DIRECTIONS FOR THIS TASK. Return the full listing, keeping every line exactly as it is.

__________

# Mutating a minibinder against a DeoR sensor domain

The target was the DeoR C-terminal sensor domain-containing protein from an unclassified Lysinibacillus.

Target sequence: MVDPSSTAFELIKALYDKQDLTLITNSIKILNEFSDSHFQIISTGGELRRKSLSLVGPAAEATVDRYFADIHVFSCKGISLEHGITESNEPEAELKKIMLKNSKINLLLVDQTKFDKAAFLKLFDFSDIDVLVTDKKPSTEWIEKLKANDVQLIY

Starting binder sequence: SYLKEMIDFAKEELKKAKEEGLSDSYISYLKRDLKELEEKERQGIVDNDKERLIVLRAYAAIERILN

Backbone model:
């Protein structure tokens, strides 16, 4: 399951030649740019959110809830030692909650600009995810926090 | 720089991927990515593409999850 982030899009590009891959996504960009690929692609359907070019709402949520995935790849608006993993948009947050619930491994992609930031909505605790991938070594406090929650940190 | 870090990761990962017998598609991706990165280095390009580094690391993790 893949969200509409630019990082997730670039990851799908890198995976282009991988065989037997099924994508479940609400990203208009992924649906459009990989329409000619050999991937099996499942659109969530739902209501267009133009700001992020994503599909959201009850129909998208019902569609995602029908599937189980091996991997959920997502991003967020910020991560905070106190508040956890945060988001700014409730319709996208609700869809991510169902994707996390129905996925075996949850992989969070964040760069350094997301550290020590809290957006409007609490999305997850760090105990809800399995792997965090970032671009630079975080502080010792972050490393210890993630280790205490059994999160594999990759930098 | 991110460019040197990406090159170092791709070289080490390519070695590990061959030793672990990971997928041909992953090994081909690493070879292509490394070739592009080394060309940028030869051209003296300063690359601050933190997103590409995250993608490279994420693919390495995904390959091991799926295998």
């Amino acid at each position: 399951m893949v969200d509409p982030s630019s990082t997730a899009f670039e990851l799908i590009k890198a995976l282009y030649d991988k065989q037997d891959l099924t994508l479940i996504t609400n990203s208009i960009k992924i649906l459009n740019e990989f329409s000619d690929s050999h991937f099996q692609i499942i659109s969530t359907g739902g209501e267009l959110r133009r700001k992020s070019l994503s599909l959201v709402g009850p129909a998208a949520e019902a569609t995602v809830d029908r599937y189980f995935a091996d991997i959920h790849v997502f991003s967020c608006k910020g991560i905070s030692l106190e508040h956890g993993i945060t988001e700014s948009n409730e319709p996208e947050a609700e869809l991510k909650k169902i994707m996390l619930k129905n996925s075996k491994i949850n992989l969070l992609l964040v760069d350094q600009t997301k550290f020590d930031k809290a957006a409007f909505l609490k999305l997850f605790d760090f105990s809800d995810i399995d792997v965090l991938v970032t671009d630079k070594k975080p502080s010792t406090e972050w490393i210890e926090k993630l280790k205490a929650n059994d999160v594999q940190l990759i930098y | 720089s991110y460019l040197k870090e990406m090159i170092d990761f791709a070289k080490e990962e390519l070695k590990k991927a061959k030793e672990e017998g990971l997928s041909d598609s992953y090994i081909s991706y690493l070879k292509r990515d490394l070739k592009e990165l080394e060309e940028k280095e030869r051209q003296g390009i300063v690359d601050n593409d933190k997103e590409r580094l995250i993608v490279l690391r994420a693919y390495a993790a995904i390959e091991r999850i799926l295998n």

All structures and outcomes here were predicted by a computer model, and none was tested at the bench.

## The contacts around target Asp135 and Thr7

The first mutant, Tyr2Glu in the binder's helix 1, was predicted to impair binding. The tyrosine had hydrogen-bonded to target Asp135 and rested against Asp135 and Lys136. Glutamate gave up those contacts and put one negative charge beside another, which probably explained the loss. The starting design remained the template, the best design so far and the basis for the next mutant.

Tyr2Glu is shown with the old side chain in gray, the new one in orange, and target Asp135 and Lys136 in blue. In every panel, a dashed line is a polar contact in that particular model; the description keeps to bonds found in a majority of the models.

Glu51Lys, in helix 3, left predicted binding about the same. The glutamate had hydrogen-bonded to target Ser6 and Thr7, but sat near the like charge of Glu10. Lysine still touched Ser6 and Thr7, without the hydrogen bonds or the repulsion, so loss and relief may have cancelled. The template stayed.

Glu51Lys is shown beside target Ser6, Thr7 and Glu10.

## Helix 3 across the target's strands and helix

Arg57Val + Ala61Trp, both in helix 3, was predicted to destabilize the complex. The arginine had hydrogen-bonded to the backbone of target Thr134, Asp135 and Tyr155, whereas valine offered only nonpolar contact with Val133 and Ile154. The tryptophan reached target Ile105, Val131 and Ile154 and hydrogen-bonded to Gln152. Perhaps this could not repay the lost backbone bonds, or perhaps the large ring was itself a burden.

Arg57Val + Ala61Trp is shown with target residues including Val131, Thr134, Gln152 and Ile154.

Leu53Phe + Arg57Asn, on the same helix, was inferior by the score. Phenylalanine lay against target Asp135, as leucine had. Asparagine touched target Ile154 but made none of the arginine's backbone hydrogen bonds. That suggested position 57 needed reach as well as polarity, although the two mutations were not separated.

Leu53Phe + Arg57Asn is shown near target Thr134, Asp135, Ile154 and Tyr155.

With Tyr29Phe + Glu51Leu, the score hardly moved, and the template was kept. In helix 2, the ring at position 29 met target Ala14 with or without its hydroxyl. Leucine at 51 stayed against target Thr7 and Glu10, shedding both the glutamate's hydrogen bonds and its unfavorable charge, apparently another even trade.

__________

RESPONSE TO THIS EXERCISE.
# Mutating a minibinder against a DeoR sensor domain

The target was the DeoR C-terminal sensor domain-containing protein from an unclassified Lysinibacillus.

Target sequence: MVDPSSTAFELIKALYDKQDLTLITNSIKILNEFSDSHFQIISTGGELRRKSLSLVGPAAEATVDRYFADIHVFSCKGISLEHGITESNEPEAELKKIMLKNSKINLLLVDQTKFDKAAFLKLFDFSDIDVLVTDKKPSTEWIEKLKANDVQLIY

Starting binder sequence: SYLKEMIDFAKEELKKAKEEGLSDSYISYLKRDLKELEEKERQGIVDNDKERLIVLRAYAAIERILN

Backbone model:
């Protein structure tokens, strides 16, 4: 399951030649740019959110809830030692909650600009995810926090 | 720089991927990515593409999850 982030899009590009891959996504960009690929692609359907070019709402949520995935790849608006993993948009947050619930491994992609930031909505605790991938070594406090929650940190 | 870090990761990962017998598609991706990165280095390009580094690391993790 893949969200509409630019990082997730670039990851799908890198995976282009991988065989037997099924994508479940609400990203208009992924649906459009990989329409000619050999991937099996499942659109969530739902209501267009133009700001992020994503599909959201009850129909998208019902569609995602029908599937189980091996991997959920997502991003967020910020991560905070106190508040956890945060988001700014409730319709996208609700869809991510169902994707996390129905996925075996949850992989969070964040760069350094997301550290020590809290957006409007609490999305997850760090105990809800399995792997965090970032671009630079975080502080010792972050490393210890993630280790205490059994999160594999990759930098 | 991110460019040197990406090159170092791709070289080490390519070695590990061959030793672990990971997928041909992953090994081909690493070879292509490394070739592009080394060309940028030869051209003296300063690359601050933190997103590409995250993608490279994420693919390495995904390959091991799926295998």
């Amino acid at each position: 399951m893949v969200d509409p982030s630019s990082t997730a899009f670039e990851l799908i590009k890198a995976l282009y030649d991988k065989q037997d891959l099924t994508l479940i996504t609400n990203s208009i960009k992924i649906l459009n740019e990989f329409s000619d690929s050999h991937f099996q692609i499942i659109s969530t359907g739902g209501e267009l959110r133009r700001k992020s070019l994503s599909l959201v709402g009850p129909a998208a949520e019902a569609t995602v809830d029908r599937y189980f995935a091996d991997i959920h790849v997502f991003s967020c608006k910020g991560i905070s030692l106190e508040h956890g993993i945060t988001e700014s948009n409730e319709p996208e947050a609700e869809l991510k909650k169902i994707m996390l619930k129905n996925s075996k491994i949850n992989l969070l992609l964040v760069d350094q600009t997301k550290f020590d930031k809290a957006a409007f909505l609490k999305l997850f605790d760090f105990s809800d995810i399995d792997v965090l991938v970032t671009d630079k070594k975080p502080s010792t406090e972050w490393i210890e926090k993630l280790k205490a929650n059994d999160v594999q940190l990759i930098y | 720089s991110y460019l040197k870090e990406m090159i170092d990761f791709a070289k080490e990962e390519l070695k590990k991927a061959k030793e672990e017998g990971l997928s041909d598609s992953y090994i081909s991706y690493l070879k292509r990515d490394l070739k592009e990165l080394e060309e940028k280095e030869r051209q003296g390009i300063v690359d601050n593409d933190k997103e590409r580094l995250i993608v490279l690391r994420a693919y390495a993790a995904i390959e091991r999850i799926l295998n």

All structures and outcomes here were predicted by a computer model, and none was tested at the bench.

## The contacts around target Asp135 and Thr7

The first mutant, Tyr2Glu in the binder's helix 1, was predicted to impair binding. The tyrosine had hydrogen-bonded to target Asp135 and rested against Asp135 and Lys136. Glutamate gave up those contacts and put one negative charge beside another, which probably explained the loss. The starting design remained the template, the best design so far and the basis for the next mutant.

Tyr2Glu is shown with the old side chain in gray, the new one in orange, and target Asp135 and Lys136 in blue. In every panel, a dashed line is a polar contact in that particular model; the description keeps to bonds found in a majority of the models.

Glu51Lys, in helix 3, left predicted binding about the same. The glutamate had hydrogen-bonded to target Ser6 and Thr7, but sat near the like charge of Glu10. Lysine still touched Ser6 and Thr7, without the hydrogen bonds or the repulsion, so loss and relief may have cancelled. The template stayed.

Glu51Lys is shown beside target Ser6, Thr7 and Glu10.

## Helix 3 across the target's strands and helix

Arg57Val + Ala61Trp, both in helix 3, was predicted to destabilize the complex. The arginine had hydrogen-bonded to the backbone of target Thr134, Asp135 and Tyr155, whereas valine offered only nonpolar contact with Val133 and Ile154. The tryptophan reached target Ile105, Val131 and Ile154 and hydrogen-bonded to Gln152. Perhaps this could not repay the lost backbone bonds, or perhaps the large ring was itself a burden.

Arg57Val + Ala61Trp is shown with target residues including Val131, Thr134, Gln152 and Ile154.

Leu53Phe + Arg57Asn, on the same helix, was inferior by the score. Phenylalanine lay against target Asp135, as leucine had. Asparagine touched target Ile154 but made none of the arginine's backbone hydrogen bonds. That suggested position 57 needed reach as well as polarity, although the two mutations were not separated.

Leu53Phe + Arg57Asn is shown near target Thr134, Asp135, Ile154 and Tyr155.

With Tyr29Phe + Glu51Leu, the score hardly moved, and the template was kept. In helix 2, the ring at position 29 met target Ala14 with or without its hydroxyl. Leucine at 51 stayed against target Thr7 and Glu10, shedding both the glutamate's hydrogen bonds and its unfavorable charge, apparently another even trade.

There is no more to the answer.